The Decriminalization of Cannabis and How it Affects Criminal Practice
By Christopher Holland

On July 29, 2016, Governor Rauner signed Public Act 099- 0697 and, by altering or creating a total of thirty-eight statutes, initiated a sea change in how the State of Illinois prosecutes criminal offenses involving cannabis. This article will focus on how the act affected offenses involving the possession of cannabis, the possession of drug paraphernalia, operating cannabis-related businesses, and driving under the influence.

Previously, the Cannabis Control Act1 divided misdemeanor possession of cannabis into three categories based on the amount of the substance possessed.

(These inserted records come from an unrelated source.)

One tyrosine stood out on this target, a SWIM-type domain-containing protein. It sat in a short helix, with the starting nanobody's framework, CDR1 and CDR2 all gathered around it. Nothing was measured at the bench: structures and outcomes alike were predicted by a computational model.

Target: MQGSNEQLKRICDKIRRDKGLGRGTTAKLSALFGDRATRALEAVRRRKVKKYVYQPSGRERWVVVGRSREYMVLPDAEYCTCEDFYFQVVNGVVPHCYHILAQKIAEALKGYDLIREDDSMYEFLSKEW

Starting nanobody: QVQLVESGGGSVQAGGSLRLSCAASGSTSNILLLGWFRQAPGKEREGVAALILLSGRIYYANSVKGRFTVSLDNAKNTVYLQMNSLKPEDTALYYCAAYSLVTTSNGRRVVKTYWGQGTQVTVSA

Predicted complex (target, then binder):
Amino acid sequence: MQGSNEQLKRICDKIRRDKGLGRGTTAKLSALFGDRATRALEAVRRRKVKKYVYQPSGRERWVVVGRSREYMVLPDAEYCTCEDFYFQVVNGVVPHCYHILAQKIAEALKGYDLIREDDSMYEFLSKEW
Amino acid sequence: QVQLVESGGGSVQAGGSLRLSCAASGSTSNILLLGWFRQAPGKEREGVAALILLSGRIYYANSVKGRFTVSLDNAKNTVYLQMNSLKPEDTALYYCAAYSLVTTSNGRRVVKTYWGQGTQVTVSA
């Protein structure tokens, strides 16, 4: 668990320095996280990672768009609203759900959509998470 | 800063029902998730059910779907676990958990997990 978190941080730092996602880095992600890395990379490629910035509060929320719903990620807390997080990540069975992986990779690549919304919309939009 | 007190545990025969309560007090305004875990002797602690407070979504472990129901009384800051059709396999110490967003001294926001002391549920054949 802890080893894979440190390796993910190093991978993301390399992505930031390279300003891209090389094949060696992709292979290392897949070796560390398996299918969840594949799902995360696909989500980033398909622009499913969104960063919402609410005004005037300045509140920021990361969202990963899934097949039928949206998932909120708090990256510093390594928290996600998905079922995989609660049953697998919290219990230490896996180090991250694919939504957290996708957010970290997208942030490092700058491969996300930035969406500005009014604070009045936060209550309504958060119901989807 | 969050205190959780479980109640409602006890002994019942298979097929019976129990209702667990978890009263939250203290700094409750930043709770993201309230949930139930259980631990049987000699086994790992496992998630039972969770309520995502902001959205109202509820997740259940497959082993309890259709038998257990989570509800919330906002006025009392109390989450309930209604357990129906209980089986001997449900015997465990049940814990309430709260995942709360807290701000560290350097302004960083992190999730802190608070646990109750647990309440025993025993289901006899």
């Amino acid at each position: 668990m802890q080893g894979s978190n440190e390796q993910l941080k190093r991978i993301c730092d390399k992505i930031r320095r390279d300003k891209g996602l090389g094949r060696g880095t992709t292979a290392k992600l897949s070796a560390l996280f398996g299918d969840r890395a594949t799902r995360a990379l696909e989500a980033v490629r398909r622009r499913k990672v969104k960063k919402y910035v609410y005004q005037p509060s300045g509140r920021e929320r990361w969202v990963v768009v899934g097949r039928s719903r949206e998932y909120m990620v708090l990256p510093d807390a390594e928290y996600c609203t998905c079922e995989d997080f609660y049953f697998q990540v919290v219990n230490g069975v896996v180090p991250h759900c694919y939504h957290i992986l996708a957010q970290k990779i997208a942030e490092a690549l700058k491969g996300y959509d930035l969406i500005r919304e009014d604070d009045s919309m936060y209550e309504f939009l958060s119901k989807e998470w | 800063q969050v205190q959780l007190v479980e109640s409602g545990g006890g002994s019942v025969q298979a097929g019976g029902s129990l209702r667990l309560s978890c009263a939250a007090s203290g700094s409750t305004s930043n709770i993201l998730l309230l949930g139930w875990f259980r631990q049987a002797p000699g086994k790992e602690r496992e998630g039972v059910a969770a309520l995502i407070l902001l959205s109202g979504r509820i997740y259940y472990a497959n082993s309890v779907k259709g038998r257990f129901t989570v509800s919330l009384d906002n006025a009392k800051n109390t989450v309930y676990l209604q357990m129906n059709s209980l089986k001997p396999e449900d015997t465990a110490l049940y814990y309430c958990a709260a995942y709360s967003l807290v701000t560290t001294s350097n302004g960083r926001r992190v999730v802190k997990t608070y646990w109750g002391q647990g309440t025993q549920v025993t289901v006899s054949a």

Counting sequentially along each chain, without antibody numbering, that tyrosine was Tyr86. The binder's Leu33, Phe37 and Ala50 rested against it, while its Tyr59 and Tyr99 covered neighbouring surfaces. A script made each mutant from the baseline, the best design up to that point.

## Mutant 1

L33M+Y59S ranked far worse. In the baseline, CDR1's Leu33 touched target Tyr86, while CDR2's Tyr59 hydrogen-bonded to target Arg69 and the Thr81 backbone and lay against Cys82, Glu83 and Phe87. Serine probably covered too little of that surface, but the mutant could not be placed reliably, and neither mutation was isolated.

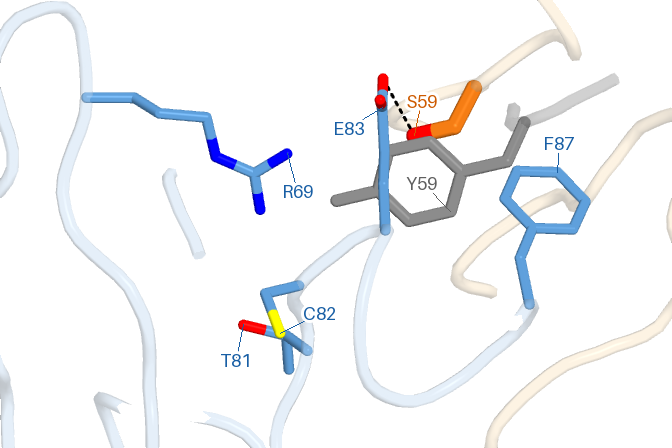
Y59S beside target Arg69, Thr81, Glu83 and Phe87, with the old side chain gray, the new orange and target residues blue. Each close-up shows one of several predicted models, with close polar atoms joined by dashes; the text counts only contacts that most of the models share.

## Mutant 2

Possessing below 2.5 grams was a class C misdemeanor, 2.5 grams to 10 grams was a class B misdemeanor, and 10 grams to 30 grams was a class A misdemeanor. The P.A. 099-0697 abolishes the class C offense and replaces it with a civil violation punishable by a fine in an amount between $100 to $200. Possession of 10 to 30 grams of cannabis is now a class B offense, while more than 30 grams and less than 100 grams is now a class A offense. With respect to felony offenses, an individual charged with possession of between 30 and 100 grams for a second or subsequent time is now subject to class 4 felony penalties. Class 4 felony amounts for first time offenders fall between 100 and 500 grams. A second or subsequent possession of between 100 and 500 grams of cannabis is a class 3 felony. Class 3 possession also covers 500 to 2000 grams. Between 2,000 and 5,000 grams will result in a class 2 felony and anything over 5,000 will be a class 1. In short, an individual can no longer face jail time for possessing less than 10 grams of cannabis. The P.A. 099-0697 also creates a statute2 that reserves the right of different municipalities to impose fines for cannabis possession beyond those established by the Cannabis Control Act.

The penalties for possession of drug paraphernalia have also been modified to mirror the cannabis penalties. Previously, it was common to see a class A paraphernalia charge along with a class C cannabis charge. Conventional wisdom would suggest that the drug charge itself would be more serious, but this was not always the case. Under P.A. 099-0697,3 this will no longer happen. Any drug paraphernalia seized along with less than 10 grams of cannabis will also be punished as a civil law violation resulting in a fine ranging from $100 to $200.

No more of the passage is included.